→ PROBLEM TO WORK ON
Every line below needs to be printed again exactly, without any of its pictures.

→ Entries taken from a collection
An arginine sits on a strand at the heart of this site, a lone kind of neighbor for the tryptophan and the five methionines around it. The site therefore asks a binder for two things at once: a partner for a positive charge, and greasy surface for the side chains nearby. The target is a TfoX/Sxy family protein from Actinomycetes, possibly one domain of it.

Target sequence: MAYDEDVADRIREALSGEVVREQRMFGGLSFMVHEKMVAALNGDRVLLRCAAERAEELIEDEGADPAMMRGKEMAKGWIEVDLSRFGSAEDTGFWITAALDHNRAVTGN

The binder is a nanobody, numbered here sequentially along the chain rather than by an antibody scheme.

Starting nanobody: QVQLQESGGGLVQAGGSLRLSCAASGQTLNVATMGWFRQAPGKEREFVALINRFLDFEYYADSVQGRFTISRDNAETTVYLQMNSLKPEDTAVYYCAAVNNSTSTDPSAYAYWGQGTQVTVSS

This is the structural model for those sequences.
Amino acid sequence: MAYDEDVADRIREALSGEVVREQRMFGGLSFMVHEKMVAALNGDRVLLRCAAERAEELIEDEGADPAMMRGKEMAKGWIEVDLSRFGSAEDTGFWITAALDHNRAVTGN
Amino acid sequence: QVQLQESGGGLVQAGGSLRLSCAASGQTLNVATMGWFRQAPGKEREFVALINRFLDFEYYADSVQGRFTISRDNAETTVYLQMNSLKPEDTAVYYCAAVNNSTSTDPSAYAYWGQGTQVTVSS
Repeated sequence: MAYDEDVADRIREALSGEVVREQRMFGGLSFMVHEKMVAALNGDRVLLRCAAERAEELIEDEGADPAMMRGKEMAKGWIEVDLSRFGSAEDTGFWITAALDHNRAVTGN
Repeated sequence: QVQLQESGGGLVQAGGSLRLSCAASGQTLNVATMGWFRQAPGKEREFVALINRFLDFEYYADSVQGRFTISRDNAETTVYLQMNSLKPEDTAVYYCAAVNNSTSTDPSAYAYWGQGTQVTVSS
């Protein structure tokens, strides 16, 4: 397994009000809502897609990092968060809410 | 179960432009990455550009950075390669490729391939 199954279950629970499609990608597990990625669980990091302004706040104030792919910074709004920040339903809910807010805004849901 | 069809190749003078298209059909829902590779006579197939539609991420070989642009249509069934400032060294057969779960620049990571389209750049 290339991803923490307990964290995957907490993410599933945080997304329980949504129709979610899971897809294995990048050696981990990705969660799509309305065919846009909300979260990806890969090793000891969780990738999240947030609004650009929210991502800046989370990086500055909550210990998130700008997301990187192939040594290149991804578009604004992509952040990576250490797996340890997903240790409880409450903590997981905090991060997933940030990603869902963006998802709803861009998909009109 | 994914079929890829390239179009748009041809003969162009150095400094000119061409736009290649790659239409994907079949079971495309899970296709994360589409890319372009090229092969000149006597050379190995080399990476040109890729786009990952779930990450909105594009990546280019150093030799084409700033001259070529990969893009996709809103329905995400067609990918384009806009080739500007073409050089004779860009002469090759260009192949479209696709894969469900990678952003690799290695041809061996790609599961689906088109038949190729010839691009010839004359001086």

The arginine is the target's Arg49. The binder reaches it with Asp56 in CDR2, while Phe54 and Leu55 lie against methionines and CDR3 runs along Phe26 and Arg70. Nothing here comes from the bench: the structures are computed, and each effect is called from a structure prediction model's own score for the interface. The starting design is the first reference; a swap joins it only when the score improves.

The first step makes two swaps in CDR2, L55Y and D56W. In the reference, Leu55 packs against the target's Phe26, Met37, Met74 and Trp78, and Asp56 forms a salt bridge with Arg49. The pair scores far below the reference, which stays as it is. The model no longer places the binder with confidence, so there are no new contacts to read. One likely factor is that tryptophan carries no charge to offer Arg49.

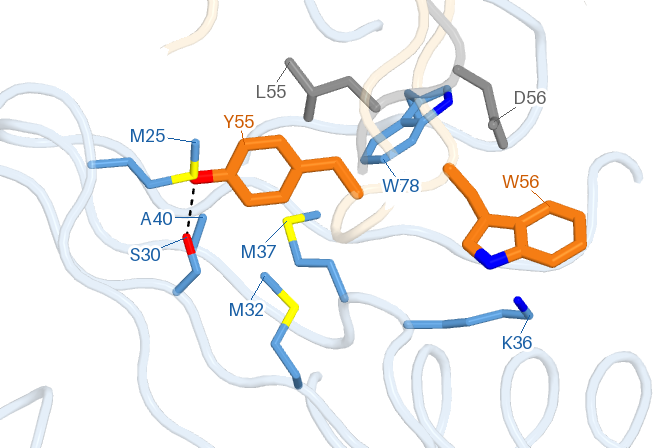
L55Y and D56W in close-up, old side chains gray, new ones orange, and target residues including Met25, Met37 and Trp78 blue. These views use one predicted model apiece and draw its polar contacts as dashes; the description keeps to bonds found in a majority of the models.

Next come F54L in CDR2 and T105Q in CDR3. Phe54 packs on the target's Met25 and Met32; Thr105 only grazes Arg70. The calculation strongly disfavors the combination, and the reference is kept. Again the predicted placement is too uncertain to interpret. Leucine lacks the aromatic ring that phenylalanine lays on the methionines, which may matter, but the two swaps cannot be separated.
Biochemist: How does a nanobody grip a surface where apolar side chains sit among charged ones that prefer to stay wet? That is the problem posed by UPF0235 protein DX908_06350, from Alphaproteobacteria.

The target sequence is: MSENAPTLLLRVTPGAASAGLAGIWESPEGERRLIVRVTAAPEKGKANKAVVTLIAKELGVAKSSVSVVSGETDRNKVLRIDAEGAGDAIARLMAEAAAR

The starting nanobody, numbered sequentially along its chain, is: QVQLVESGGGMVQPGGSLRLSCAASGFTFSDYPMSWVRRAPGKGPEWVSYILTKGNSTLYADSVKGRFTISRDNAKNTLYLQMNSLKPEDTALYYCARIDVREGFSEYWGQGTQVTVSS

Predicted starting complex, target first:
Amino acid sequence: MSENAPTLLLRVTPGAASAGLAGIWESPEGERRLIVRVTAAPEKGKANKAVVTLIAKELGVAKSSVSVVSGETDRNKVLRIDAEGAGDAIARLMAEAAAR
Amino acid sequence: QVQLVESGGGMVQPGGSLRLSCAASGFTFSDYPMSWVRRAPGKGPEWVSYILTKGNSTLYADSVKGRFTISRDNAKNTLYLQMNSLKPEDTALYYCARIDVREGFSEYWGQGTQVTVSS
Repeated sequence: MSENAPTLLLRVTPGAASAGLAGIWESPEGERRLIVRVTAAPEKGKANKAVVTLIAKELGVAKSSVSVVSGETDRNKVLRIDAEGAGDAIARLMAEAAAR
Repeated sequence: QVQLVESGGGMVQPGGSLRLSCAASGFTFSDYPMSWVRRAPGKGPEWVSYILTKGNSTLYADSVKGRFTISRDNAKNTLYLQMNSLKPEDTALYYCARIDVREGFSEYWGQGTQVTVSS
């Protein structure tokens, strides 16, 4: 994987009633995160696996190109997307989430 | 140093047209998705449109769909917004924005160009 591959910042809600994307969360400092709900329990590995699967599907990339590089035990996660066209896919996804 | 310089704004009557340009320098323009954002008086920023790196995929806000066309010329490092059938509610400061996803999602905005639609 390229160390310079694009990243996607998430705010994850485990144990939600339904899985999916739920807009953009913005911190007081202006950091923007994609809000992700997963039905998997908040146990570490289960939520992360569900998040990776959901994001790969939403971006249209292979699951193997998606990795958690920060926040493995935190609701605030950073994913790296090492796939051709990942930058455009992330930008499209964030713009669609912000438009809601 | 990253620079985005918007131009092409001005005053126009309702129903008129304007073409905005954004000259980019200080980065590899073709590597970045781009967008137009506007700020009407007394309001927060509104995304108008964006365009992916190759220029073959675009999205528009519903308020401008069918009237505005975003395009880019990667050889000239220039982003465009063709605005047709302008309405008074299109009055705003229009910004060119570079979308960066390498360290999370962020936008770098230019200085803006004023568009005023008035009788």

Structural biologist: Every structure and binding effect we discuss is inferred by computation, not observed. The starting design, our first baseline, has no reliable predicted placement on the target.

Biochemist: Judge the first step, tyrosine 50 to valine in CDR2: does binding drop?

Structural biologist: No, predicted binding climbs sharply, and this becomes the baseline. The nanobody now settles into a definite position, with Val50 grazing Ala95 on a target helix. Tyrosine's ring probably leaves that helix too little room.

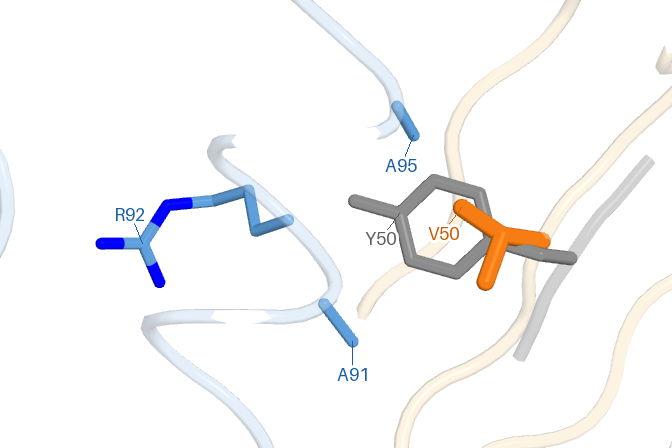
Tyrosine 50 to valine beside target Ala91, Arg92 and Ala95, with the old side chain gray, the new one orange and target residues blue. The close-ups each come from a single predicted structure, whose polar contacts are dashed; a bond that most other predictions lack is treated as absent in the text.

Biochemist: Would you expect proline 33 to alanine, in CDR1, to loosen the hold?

→ TASK SOLUTION
An arginine sits on a strand at the heart of this site, a lone kind of neighbor for the tryptophan and the five methionines around it. The site therefore asks a binder for two things at once: a partner for a positive charge, and greasy surface for the side chains nearby. The target is a TfoX/Sxy family protein from Actinomycetes, possibly one domain of it.

Target sequence: MAYDEDVADRIREALSGEVVREQRMFGGLSFMVHEKMVAALNGDRVLLRCAAERAEELIEDEGADPAMMRGKEMAKGWIEVDLSRFGSAEDTGFWITAALDHNRAVTGN

The binder is a nanobody, numbered here sequentially along the chain rather than by an antibody scheme.

Starting nanobody: QVQLQESGGGLVQAGGSLRLSCAASGQTLNVATMGWFRQAPGKEREFVALINRFLDFEYYADSVQGRFTISRDNAETTVYLQMNSLKPEDTAVYYCAAVNNSTSTDPSAYAYWGQGTQVTVSS

This is the structural model for those sequences.
Amino acid sequence: MAYDEDVADRIREALSGEVVREQRMFGGLSFMVHEKMVAALNGDRVLLRCAAERAEELIEDEGADPAMMRGKEMAKGWIEVDLSRFGSAEDTGFWITAALDHNRAVTGN
Amino acid sequence: QVQLQESGGGLVQAGGSLRLSCAASGQTLNVATMGWFRQAPGKEREFVALINRFLDFEYYADSVQGRFTISRDNAETTVYLQMNSLKPEDTAVYYCAAVNNSTSTDPSAYAYWGQGTQVTVSS
Repeated sequence: MAYDEDVADRIREALSGEVVREQRMFGGLSFMVHEKMVAALNGDRVLLRCAAERAEELIEDEGADPAMMRGKEMAKGWIEVDLSRFGSAEDTGFWITAALDHNRAVTGN
Repeated sequence: QVQLQESGGGLVQAGGSLRLSCAASGQTLNVATMGWFRQAPGKEREFVALINRFLDFEYYADSVQGRFTISRDNAETTVYLQMNSLKPEDTAVYYCAAVNNSTSTDPSAYAYWGQGTQVTVSS
């Protein structure tokens, strides 16, 4: 397994009000809502897609990092968060809410 | 179960432009990455550009950075390669490729391939 199954279950629970499609990608597990990625669980990091302004706040104030792919910074709004920040339903809910807010805004849901 | 069809190749003078298209059909829902590779006579197939539609991420070989642009249509069934400032060294057969779960620049990571389209750049 290339991803923490307990964290995957907490993410599933945080997304329980949504129709979610899971897809294995990048050696981990990705969660799509309305065919846009909300979260990806890969090793000891969780990738999240947030609004650009929210991502800046989370990086500055909550210990998130700008997301990187192939040594290149991804578009604004992509952040990576250490797996340890997903240790409880409450903590997981905090991060997933940030990603869902963006998802709803861009998909009109 | 994914079929890829390239179009748009041809003969162009150095400094000119061409736009290649790659239409994907079949079971495309899970296709994360589409890319372009090229092969000149006597050379190995080399990476040109890729786009990952779930990450909105594009990546280019150093030799084409700033001259070529990969893009996709809103329905995400067609990918384009806009080739500007073409050089004779860009002469090759260009192949479209696709894969469900990678952003690799290695041809061996790609599961689906088109038949190729010839691009010839004359001086």

The arginine is the target's Arg49. The binder reaches it with Asp56 in CDR2, while Phe54 and Leu55 lie against methionines and CDR3 runs along Phe26 and Arg70. Nothing here comes from the bench: the structures are computed, and each effect is called from a structure prediction model's own score for the interface. The starting design is the first reference; a swap joins it only when the score improves.

The first step makes two swaps in CDR2, L55Y and D56W. In the reference, Leu55 packs against the target's Phe26, Met37, Met74 and Trp78, and Asp56 forms a salt bridge with Arg49. The pair scores far below the reference, which stays as it is. The model no longer places the binder with confidence, so there are no new contacts to read. One likely factor is that tryptophan carries no charge to offer Arg49.

L55Y and D56W in close-up, old side chains gray, new ones orange, and target residues including Met25, Met37 and Trp78 blue. These views use one predicted model apiece and draw its polar contacts as dashes; the description keeps to bonds found in a majority of the models.

Next come F54L in CDR2 and T105Q in CDR3. Phe54 packs on the target's Met25 and Met32; Thr105 only grazes Arg70. The calculation strongly disfavors the combination, and the reference is kept. Again the predicted placement is too uncertain to interpret. Leucine lacks the aromatic ring that phenylalanine lays on the methionines, which may matter, but the two swaps cannot be separated.
Biochemist: How does a nanobody grip a surface where apolar side chains sit among charged ones that prefer to stay wet? That is the problem posed by UPF0235 protein DX908_06350, from Alphaproteobacteria.

The target sequence is: MSENAPTLLLRVTPGAASAGLAGIWESPEGERRLIVRVTAAPEKGKANKAVVTLIAKELGVAKSSVSVVSGETDRNKVLRIDAEGAGDAIARLMAEAAAR

The starting nanobody, numbered sequentially along its chain, is: QVQLVESGGGMVQPGGSLRLSCAASGFTFSDYPMSWVRRAPGKGPEWVSYILTKGNSTLYADSVKGRFTISRDNAKNTLYLQMNSLKPEDTALYYCARIDVREGFSEYWGQGTQVTVSS

Predicted starting complex, target first:
Amino acid sequence: MSENAPTLLLRVTPGAASAGLAGIWESPEGERRLIVRVTAAPEKGKANKAVVTLIAKELGVAKSSVSVVSGETDRNKVLRIDAEGAGDAIARLMAEAAAR
Amino acid sequence: QVQLVESGGGMVQPGGSLRLSCAASGFTFSDYPMSWVRRAPGKGPEWVSYILTKGNSTLYADSVKGRFTISRDNAKNTLYLQMNSLKPEDTALYYCARIDVREGFSEYWGQGTQVTVSS
Repeated sequence: MSENAPTLLLRVTPGAASAGLAGIWESPEGERRLIVRVTAAPEKGKANKAVVTLIAKELGVAKSSVSVVSGETDRNKVLRIDAEGAGDAIARLMAEAAAR
Repeated sequence: QVQLVESGGGMVQPGGSLRLSCAASGFTFSDYPMSWVRRAPGKGPEWVSYILTKGNSTLYADSVKGRFTISRDNAKNTLYLQMNSLKPEDTALYYCARIDVREGFSEYWGQGTQVTVSS
């Protein structure tokens, strides 16, 4: 994987009633995160696996190109997307989430 | 140093047209998705449109769909917004924005160009 591959910042809600994307969360400092709900329990590995699967599907990339590089035990996660066209896919996804 | 310089704004009557340009320098323009954002008086920023790196995929806000066309010329490092059938509610400061996803999602905005639609 390229160390310079694009990243996607998430705010994850485990144990939600339904899985999916739920807009953009913005911190007081202006950091923007994609809000992700997963039905998997908040146990570490289960939520992360569900998040990776959901994001790969939403971006249209292979699951193997998606990795958690920060926040493995935190609701605030950073994913790296090492796939051709990942930058455009992330930008499209964030713009669609912000438009809601 | 990253620079985005918007131009092409001005005053126009309702129903008129304007073409905005954004000259980019200080980065590899073709590597970045781009967008137009506007700020009407007394309001927060509104995304108008964006365009992916190759220029073959675009999205528009519903308020401008069918009237505005975003395009880019990667050889000239220039982003465009063709605005047709302008309405008074299109009055705003229009910004060119570079979308960066390498360290999370962020936008770098230019200085803006004023568009005023008035009788």

Structural biologist: Every structure and binding effect we discuss is inferred by computation, not observed. The starting design, our first baseline, has no reliable predicted placement on the target.

Biochemist: Judge the first step, tyrosine 50 to valine in CDR2: does binding drop?

Structural biologist: No, predicted binding climbs sharply, and this becomes the baseline. The nanobody now settles into a definite position, with Val50 grazing Ala95 on a target helix. Tyrosine's ring probably leaves that helix too little room.

Tyrosine 50 to valine beside target Ala91, Arg92 and Ala95, with the old side chain gray, the new one orange and target residues blue. The close-ups each come from a single predicted structure, whose polar contacts are dashed; a bond that most other predictions lack is treated as absent in the text.

Biochemist: Would you expect proline 33 to alanine, in CDR1, to loosen the hold?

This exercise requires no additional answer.